Which lines of the entries contain the string "QVQLVESGGGLVQAGDSLRLSCAASGRDFDEPRDGWFRQAPGKERERVASIDISKGSTDYADSVKGRFTISRDNAKRTLYLQMNTLKPEDTAVYYCAAATKHQPLYWGQGTQVTVSS"? Please find them and copy them.

-------- Provided records --------

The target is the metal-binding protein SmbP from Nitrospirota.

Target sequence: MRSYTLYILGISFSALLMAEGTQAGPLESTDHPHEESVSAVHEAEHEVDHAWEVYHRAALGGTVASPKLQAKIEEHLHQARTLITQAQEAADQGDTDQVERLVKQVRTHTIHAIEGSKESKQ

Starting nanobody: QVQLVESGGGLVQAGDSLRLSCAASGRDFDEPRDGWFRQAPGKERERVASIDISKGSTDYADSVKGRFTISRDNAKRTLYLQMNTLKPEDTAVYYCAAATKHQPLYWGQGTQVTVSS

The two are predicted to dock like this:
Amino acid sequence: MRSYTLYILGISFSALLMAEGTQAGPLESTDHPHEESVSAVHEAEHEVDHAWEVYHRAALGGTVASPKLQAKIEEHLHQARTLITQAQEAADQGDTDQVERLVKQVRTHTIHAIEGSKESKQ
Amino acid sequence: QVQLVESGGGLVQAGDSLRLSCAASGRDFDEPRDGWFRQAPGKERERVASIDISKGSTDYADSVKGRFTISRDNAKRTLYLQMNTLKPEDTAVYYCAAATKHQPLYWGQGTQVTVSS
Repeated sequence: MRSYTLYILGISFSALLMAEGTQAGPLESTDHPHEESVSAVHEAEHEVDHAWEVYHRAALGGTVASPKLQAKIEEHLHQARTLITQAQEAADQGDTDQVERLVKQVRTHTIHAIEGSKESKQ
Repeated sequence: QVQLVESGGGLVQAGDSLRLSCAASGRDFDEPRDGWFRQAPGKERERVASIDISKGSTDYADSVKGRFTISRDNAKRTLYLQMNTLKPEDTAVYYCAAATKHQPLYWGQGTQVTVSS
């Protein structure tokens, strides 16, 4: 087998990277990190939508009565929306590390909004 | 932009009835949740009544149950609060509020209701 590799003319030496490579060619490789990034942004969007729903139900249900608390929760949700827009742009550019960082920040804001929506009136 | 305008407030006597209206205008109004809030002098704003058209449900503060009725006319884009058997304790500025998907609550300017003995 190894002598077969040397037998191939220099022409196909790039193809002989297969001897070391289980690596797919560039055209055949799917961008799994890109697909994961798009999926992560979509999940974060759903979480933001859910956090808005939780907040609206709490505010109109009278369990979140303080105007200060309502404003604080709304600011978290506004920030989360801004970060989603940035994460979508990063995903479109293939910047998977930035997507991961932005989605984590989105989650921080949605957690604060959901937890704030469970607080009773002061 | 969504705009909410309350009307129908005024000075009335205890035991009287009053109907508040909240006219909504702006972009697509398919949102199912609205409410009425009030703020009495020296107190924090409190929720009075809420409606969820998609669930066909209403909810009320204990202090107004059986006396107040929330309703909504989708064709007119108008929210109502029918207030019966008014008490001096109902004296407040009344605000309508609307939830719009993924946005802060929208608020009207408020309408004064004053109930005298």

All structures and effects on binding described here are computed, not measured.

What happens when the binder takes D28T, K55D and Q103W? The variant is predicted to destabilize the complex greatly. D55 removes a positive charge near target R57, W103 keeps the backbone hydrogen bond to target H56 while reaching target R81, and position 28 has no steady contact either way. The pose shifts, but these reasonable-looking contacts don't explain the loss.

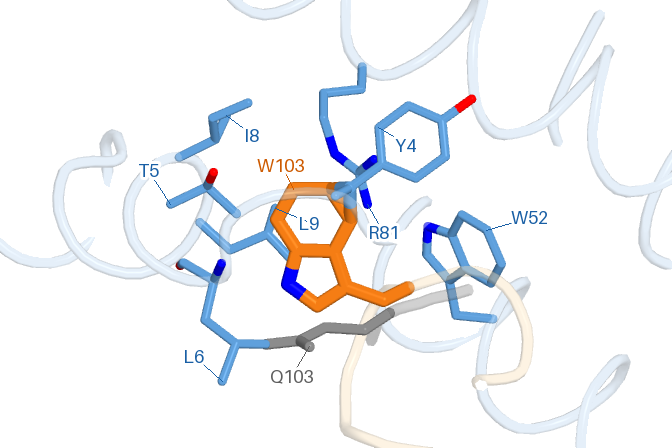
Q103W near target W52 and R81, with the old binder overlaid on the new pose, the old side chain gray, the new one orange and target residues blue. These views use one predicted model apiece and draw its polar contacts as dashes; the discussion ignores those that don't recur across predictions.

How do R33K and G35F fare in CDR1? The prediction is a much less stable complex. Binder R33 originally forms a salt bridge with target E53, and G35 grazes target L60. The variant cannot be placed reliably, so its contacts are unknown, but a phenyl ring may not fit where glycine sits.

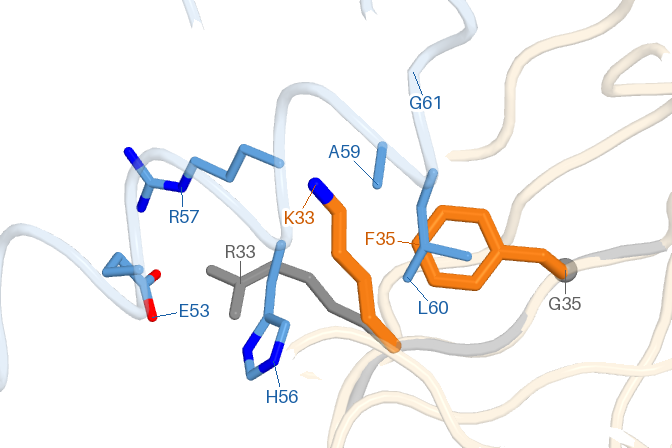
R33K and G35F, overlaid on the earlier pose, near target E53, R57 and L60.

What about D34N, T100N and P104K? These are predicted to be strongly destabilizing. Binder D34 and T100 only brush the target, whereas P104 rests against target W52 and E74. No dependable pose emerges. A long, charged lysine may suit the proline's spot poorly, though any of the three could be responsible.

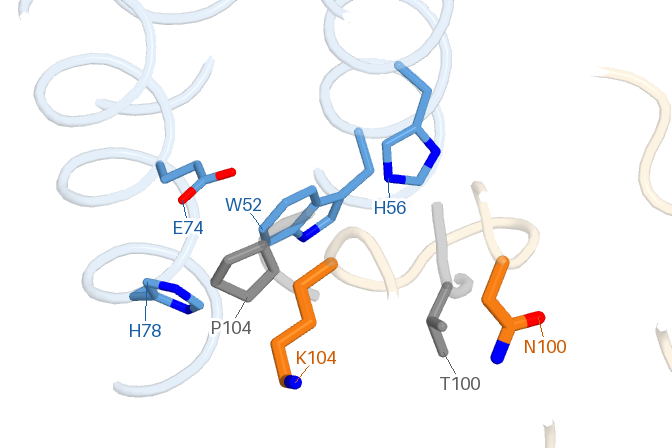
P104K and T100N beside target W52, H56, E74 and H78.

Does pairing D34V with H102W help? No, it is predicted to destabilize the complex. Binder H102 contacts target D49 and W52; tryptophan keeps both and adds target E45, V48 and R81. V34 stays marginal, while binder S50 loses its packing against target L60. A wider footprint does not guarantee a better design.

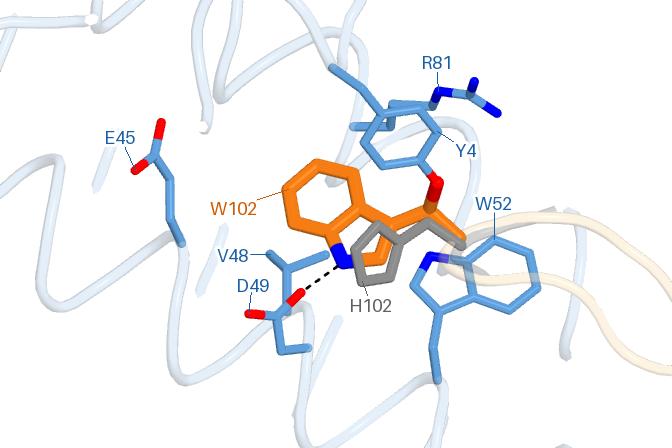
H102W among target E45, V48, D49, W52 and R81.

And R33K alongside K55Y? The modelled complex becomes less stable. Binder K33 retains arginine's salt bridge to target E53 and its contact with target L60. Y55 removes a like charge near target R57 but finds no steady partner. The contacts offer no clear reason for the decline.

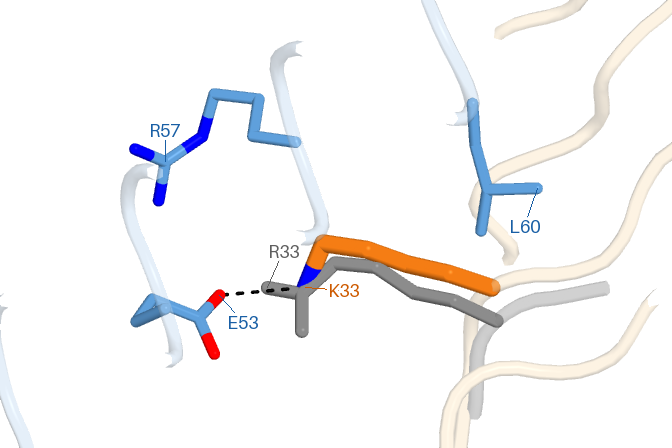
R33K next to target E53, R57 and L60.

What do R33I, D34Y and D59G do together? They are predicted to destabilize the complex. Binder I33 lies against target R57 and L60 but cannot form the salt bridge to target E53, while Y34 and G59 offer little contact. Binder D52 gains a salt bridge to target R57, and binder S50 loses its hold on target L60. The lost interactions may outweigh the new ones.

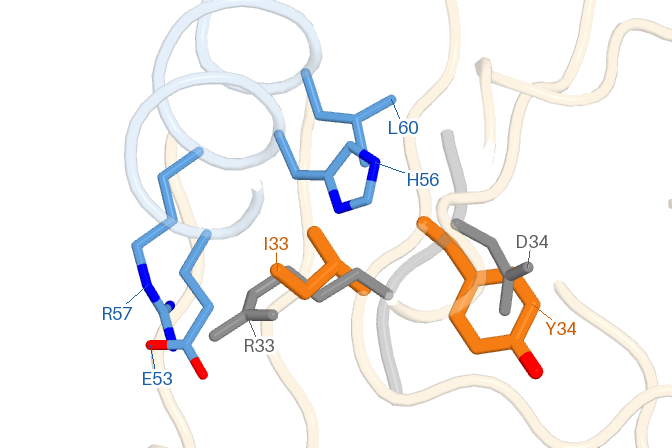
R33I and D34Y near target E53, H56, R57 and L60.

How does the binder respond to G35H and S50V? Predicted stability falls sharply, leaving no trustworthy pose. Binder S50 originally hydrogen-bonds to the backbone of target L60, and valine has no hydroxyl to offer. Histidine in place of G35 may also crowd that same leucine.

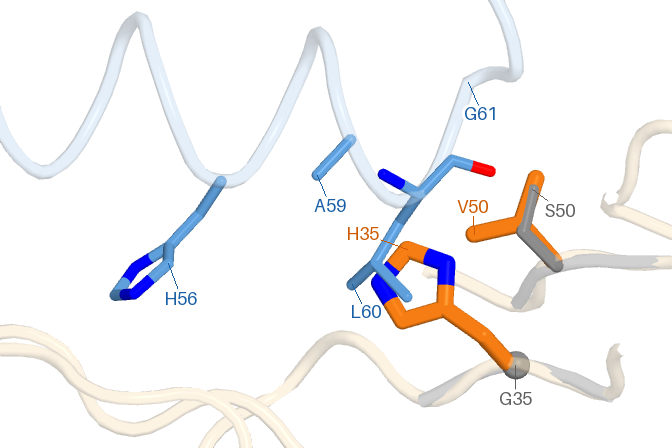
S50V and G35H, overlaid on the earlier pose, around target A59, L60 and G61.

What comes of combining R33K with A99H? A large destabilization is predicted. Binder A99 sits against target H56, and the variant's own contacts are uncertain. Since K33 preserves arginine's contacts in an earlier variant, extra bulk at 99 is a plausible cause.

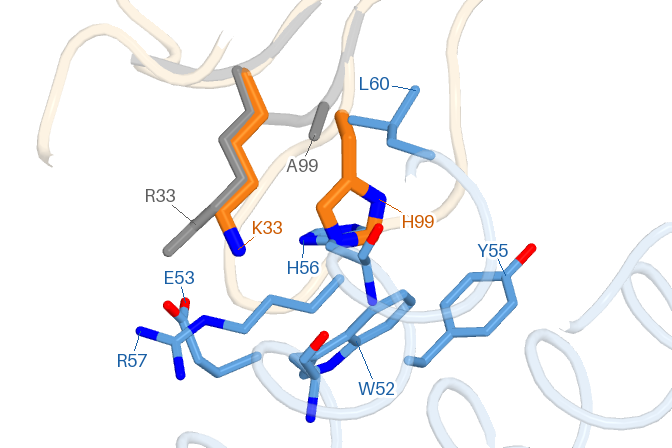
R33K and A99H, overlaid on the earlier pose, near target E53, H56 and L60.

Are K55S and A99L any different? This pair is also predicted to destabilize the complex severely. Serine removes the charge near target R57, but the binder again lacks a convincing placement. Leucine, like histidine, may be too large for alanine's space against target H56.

--------

Your response -
Starting nanobody: QVQLVESGGGLVQAGDSLRLSCAASGRDFDEPRDGWFRQAPGKERERVASIDISKGSTDYADSVKGRFTISRDNAKRTLYLQMNTLKPEDTAVYYCAAATKHQPLYWGQGTQVTVSS
Amino acid sequence: QVQLVESGGGLVQAGDSLRLSCAASGRDFDEPRDGWFRQAPGKERERVASIDISKGSTDYADSVKGRFTISRDNAKRTLYLQMNTLKPEDTAVYYCAAATKHQPLYWGQGTQVTVSS
Repeated sequence: QVQLVESGGGLVQAGDSLRLSCAASGRDFDEPRDGWFRQAPGKERERVASIDISKGSTDYADSVKGRFTISRDNAKRTLYLQMNTLKPEDTAVYYCAAATKHQPLYWGQGTQVTVSS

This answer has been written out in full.